Start of DATA TO PROCESS

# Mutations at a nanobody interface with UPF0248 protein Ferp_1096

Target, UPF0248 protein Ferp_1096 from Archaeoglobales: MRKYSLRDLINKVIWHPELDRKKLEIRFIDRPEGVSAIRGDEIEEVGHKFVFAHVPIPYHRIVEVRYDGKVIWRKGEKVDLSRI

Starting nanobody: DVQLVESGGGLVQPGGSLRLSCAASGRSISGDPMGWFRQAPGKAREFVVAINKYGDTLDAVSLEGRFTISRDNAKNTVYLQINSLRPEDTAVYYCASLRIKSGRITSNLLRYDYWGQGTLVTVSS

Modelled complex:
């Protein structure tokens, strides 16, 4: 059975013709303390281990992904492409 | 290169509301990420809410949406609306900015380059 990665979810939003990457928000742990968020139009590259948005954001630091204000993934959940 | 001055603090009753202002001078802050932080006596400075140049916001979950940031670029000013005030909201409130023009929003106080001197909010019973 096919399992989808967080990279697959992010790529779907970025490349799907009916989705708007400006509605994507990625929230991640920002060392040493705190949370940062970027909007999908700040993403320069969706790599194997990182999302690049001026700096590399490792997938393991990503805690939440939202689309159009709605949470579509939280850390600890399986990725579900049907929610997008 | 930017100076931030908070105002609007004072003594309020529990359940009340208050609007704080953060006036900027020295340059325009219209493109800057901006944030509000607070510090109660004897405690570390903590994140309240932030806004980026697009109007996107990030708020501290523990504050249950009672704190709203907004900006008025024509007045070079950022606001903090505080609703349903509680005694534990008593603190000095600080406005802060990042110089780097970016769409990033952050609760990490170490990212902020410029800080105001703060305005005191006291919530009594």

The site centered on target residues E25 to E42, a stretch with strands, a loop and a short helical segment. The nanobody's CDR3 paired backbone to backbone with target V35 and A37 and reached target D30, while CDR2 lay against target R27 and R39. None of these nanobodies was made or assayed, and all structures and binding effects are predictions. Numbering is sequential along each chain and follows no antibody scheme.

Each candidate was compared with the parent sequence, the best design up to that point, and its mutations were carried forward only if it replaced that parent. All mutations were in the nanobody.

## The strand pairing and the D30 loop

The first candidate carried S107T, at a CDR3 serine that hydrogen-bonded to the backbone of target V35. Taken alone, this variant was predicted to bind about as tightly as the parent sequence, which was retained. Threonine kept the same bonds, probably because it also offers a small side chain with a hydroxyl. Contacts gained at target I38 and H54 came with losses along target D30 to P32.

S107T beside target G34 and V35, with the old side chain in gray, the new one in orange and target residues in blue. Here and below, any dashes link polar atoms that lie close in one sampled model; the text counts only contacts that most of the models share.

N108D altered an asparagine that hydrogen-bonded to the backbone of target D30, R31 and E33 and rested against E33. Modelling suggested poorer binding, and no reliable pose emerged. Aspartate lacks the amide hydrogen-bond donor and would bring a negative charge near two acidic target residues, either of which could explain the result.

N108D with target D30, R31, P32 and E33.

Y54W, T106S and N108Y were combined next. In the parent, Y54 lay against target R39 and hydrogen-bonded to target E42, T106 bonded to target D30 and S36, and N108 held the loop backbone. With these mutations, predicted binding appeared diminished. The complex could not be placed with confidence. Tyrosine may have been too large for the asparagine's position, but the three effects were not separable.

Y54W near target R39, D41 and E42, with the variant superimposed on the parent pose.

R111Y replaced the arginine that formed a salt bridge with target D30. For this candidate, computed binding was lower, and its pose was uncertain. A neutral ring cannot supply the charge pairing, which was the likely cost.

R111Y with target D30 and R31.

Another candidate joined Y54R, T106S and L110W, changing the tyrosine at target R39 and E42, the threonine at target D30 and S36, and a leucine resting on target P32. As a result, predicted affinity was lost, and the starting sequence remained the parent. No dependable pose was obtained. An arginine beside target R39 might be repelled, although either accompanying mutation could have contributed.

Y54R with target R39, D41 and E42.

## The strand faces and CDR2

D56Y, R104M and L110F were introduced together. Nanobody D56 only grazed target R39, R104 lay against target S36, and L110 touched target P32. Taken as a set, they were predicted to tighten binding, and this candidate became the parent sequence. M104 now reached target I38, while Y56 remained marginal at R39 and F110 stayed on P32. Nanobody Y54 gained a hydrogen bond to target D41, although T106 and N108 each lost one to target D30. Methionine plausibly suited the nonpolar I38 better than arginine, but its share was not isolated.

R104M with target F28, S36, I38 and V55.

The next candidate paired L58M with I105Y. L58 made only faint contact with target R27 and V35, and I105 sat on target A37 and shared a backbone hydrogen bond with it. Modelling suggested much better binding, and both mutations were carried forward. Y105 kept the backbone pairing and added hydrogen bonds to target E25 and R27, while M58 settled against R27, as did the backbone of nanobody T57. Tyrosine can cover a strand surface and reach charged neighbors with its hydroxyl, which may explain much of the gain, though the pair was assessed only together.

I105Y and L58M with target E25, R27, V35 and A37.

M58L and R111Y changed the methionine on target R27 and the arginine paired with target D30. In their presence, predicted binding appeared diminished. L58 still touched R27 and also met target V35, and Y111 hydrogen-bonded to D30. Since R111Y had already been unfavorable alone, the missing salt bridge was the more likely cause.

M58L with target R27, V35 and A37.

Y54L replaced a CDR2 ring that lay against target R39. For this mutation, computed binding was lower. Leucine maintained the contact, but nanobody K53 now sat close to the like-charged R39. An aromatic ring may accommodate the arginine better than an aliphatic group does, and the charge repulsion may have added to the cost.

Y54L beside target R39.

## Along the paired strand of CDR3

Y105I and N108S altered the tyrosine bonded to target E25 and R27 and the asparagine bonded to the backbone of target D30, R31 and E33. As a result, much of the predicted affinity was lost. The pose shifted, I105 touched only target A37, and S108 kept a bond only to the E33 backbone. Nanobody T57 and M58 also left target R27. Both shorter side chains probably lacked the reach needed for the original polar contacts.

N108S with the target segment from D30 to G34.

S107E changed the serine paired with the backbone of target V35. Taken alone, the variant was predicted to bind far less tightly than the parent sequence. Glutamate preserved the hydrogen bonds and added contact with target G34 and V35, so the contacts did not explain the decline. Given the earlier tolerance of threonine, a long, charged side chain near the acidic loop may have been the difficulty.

End of DATA TO PROCESS

**WORK INSTRUCTION**
Using the records above, copy word for word the line with "R111Y replaced the", the line with "Y54R with target R39, D41 and E42.", and every line between them.

**WRITTEN SOLUTION**
R111Y replaced the arginine that formed a salt bridge with target D30. For this candidate, computed binding was lower, and its pose was uncertain. A neutral ring cannot supply the charge pairing, which was the likely cost.

R111Y with target D30 and R31.

Another candidate joined Y54R, T106S and L110W, changing the tyrosine at target R39 and E42, the threonine at target D30 and S36, and a leucine resting on target P32. As a result, predicted affinity was lost, and the starting sequence remained the parent. No dependable pose was obtained. An arginine beside target R39 might be repelled, although either accompanying mutation could have contributed.

Y54R with target R39, D41 and E42.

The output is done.